Using my preferred new revenue totals you see that in the ten years after FY2006 revenue grew by 27.3%, but only 7.9% in the last seven years, after FY2009, of that decade. That’s because the Great Recession wiped out the growth that had occurred the first three years. State and local school revenues across the country took a huge hit during the Great Recession but were able to avoid the worst effects because the American Recovery and Reinvestment Act of 2009, Obama’s stimulus package, made schools a priority. As our economy recovered, so did state and local school revenues, at least everywhere except Oklahoma—see this all too familiar ranking:
But the new revenue row doesn’t tell the whole story. Over this ten-year period student population has grown; the better measure of what has happened to school revenue is using per student amounts which are calculated in the last three rows of my chart. Notice that new revenue per student, being $8,681 in FY2016, has increased only 0.4% since FY2009, an increase fully wiped out by the modest inflation since then. It’s also telling that Keating’s per student number is $13,240, a distortion of such magnitude that it is also a falsehood.
More telling is the abject failure of Oklahoma’s “state” revenue, i.e. the amount provided by the legislature, per student, having fallen 9.3% since FY2009. That is the number that lands our state at the top (worst) of the other chart (my -9.3% is not as bad as the chart’s -26.9% because I include dedicated state revenues, not just appropriated). Were it not for the growth in local and county revenues for our schools they would be in even worse shape because, unfortunately, the state fiscal policy promoted by the OCPA, namely cutting taxes in the face of revenue failures, has been followed by our legislature.

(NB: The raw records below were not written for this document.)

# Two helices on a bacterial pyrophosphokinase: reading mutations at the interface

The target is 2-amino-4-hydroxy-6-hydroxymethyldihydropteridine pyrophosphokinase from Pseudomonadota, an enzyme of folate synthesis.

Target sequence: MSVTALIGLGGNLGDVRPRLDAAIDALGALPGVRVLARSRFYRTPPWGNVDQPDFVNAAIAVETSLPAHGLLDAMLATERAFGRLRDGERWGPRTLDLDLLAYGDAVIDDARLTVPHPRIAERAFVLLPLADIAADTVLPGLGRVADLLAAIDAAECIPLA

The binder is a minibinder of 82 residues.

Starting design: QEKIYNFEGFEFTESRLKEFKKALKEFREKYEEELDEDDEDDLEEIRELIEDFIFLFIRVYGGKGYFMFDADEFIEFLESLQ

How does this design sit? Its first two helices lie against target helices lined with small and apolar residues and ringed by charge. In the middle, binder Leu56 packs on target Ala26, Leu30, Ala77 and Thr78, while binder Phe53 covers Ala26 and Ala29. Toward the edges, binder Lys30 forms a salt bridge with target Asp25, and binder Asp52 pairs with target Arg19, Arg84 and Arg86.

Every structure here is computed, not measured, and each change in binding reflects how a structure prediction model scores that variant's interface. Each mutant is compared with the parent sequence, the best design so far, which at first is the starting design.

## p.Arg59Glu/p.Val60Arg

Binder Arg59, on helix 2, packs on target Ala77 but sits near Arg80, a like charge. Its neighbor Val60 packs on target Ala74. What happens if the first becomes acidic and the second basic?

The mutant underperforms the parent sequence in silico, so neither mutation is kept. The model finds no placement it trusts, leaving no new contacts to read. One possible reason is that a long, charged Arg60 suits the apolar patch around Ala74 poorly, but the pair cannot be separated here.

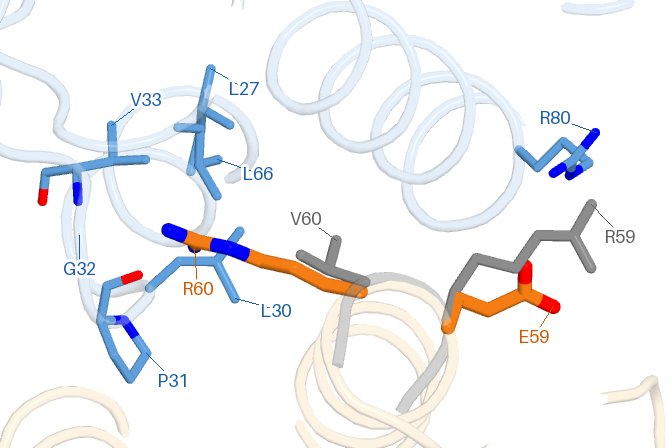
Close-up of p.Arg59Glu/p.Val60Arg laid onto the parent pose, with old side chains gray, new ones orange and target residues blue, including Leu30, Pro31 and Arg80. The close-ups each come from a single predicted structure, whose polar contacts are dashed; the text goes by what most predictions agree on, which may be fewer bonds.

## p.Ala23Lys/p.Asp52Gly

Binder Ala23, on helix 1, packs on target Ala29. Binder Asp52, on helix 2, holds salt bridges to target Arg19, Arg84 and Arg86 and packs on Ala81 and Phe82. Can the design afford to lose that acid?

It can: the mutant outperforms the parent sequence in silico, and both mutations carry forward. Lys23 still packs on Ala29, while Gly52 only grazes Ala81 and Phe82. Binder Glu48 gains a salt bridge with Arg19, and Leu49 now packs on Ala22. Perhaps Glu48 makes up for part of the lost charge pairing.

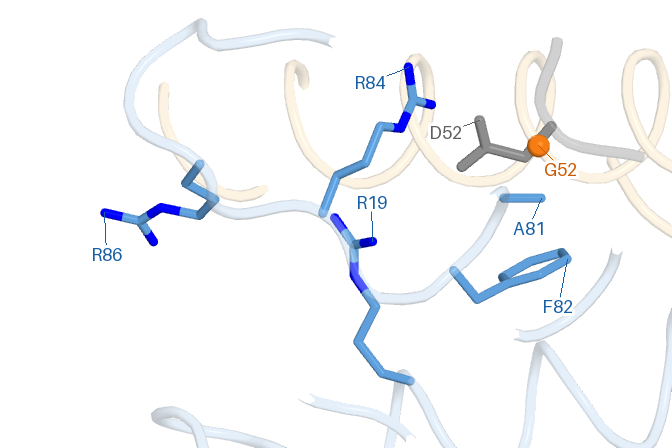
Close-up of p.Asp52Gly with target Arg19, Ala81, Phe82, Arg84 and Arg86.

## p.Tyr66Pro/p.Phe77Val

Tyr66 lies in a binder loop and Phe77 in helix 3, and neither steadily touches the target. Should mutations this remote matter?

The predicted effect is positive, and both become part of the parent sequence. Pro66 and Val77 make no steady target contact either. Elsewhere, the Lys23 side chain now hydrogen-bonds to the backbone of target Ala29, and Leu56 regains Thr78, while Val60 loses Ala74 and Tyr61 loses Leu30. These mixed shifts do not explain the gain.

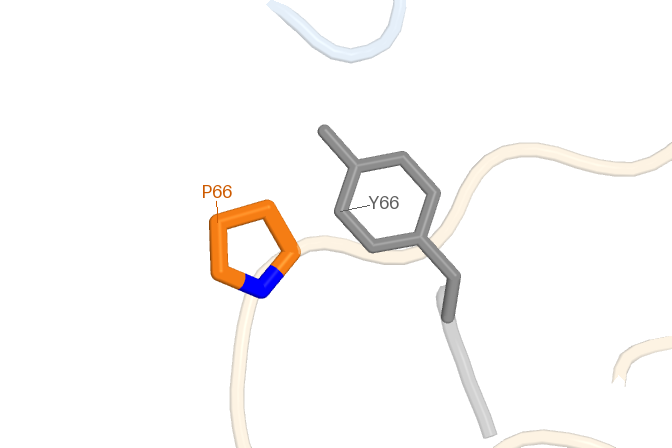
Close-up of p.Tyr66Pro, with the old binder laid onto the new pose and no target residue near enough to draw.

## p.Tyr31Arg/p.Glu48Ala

Ostensibly they have done so in the name of “supply side” economics and blind obeisance to the Laffer Curve (which they don’t understand), but upon reflection I fear the OCPA fellows are not really Limited Thinkers after all. Their agenda of lowering state tax rates has been sold to the legislature as a way to improve our economy and increase state revenues. But I think they know better and that the real agenda all along has been to “starve the beast”, i.e. to slash government services. After all, who needs so many “slugs” teaching, driving and feeding our children.
As always lunch is on me for the first to ID the photo location.